Attorneys for Sean “Diddy” Combs have filed a new motion to overturn the rap mogul’s convictions, claiming that his notorious sex parties known as “freak-offs” were legal pornography shoots protected by the First Amendment, Billboard reports.
During his trial in May and June of 2025, the jury acquitted Combs of three charges of sex crimes and racketeering and convicted him on two counts of transportation to engage in prostitution. Now, Diddy’s lawyers are arguing that the remaining charges, which come with a maximum sentence of 20 years in prison, should be discarded.
The motion argues that the freak-offs do not fall under the definition of prostitution. “Sean Combs sits in jail based on evidence that he paid adult male escorts and entertainers who engaged in consensual sexual activities with his former girlfriends, which he videotaped and later watched with the girlfriends,” the motion says. “That is not prostitution, and if it is, his conviction is unconstitutional.”
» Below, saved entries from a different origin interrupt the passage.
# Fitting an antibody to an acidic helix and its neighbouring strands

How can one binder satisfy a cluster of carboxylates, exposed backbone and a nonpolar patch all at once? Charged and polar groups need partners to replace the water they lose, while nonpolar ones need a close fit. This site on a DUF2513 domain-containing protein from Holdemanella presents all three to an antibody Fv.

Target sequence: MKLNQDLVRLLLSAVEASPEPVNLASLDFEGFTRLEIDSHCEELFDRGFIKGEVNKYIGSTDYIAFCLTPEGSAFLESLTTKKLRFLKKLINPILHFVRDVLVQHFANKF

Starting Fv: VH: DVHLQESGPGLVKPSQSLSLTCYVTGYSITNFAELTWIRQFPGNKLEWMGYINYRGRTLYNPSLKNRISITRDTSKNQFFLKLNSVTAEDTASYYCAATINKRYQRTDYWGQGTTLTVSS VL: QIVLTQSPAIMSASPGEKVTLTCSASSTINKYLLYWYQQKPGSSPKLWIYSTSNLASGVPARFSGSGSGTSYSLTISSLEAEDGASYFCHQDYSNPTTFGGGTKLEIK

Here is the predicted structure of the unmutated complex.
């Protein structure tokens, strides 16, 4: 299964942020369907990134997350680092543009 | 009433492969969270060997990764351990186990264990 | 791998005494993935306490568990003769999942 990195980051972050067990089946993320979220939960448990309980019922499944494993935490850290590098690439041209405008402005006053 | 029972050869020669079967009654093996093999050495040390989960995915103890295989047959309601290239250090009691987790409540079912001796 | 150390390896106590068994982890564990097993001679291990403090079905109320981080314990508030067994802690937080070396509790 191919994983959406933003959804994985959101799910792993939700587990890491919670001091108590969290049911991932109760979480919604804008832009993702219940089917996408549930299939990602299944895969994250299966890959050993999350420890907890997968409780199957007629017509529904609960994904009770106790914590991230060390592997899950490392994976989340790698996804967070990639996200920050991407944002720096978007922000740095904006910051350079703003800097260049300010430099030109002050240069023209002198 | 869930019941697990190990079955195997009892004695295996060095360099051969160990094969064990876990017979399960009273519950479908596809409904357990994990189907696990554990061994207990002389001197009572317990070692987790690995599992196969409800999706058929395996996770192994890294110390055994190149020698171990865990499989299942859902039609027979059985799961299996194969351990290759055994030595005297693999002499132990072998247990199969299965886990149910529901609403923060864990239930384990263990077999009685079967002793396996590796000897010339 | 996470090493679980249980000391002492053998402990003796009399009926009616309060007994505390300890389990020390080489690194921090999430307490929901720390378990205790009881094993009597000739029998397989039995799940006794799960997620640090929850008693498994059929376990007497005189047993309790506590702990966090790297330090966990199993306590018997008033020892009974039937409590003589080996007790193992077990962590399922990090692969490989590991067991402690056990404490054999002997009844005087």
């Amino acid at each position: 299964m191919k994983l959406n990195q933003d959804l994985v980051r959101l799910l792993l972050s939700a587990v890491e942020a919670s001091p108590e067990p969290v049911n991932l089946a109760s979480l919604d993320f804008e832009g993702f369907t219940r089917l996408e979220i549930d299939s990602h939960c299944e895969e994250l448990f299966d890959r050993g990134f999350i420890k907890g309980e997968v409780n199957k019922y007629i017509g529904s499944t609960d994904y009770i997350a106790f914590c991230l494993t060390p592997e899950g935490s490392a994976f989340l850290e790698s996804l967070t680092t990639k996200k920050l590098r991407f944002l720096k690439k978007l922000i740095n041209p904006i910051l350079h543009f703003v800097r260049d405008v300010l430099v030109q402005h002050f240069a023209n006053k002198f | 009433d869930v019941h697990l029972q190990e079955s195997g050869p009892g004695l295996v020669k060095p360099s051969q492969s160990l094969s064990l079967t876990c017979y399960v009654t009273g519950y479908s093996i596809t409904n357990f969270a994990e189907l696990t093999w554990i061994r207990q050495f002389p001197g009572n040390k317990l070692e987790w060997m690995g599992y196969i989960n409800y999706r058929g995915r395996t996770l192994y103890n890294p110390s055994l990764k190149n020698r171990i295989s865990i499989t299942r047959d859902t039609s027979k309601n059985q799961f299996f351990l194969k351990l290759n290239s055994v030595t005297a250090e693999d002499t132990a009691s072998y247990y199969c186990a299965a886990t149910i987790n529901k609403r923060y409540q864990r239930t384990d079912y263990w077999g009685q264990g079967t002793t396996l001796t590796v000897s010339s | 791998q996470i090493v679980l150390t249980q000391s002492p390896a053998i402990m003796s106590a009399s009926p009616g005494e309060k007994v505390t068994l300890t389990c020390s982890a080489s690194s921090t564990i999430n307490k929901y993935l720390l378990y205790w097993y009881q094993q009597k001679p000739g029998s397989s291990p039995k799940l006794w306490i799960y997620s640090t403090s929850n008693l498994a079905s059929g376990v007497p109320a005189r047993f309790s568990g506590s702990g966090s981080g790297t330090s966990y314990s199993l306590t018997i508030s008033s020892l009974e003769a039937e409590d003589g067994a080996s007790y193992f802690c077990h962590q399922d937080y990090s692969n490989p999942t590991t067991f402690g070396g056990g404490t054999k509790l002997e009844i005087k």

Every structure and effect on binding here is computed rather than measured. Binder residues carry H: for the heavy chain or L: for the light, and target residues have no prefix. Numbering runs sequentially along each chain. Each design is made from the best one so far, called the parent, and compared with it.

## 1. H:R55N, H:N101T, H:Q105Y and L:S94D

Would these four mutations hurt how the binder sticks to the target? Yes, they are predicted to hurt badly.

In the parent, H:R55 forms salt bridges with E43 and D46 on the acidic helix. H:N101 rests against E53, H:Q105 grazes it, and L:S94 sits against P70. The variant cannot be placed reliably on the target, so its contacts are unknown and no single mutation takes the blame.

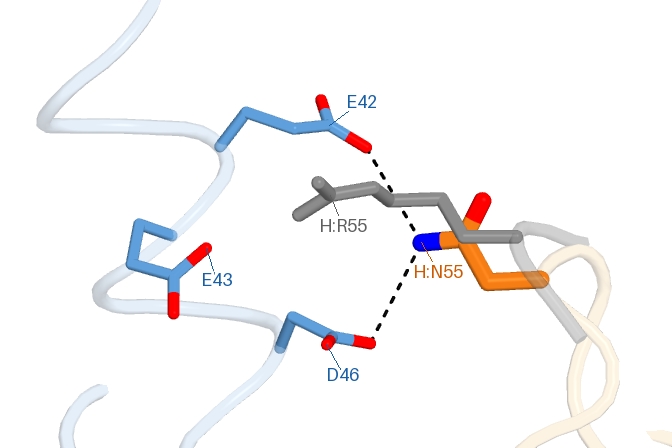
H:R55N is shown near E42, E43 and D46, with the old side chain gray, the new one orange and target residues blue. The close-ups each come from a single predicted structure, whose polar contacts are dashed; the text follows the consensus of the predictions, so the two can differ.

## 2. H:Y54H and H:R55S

The videotaped freak-offs, the motion continues, were actually pornography movies that should enjoy constitutional free speech protections. “He was producing amateur pornography for later private viewing,” his lawyers claim. “This is protected First Amendment conduct that no substantial government interest justifies prohibiting, since the films depicted adults voluntarily engaging in consensual activity.”
In 2023, Combs’ ex-girlfriend Cassie Ventura was the first of many women to come forward with allegations against the rapper when she filed a civil suit alleging that she was raped and abused during their relationship. Combs was arrested and charged with racketeering conspiracy and sex trafficking in September 2024. During his trial earlier this summer, prosecutors accused Combs of running a criminal enterprise that used kidnapping, drugs, bribery, and other methods to orchestrate the “freak-offs.”
On July 29, Combs’ lawyers filed a different motion to free him on a $50 million bond; it remains under consideration. President Trump is also reportedly considering granting him a presidential pardon, according to a Deadline report.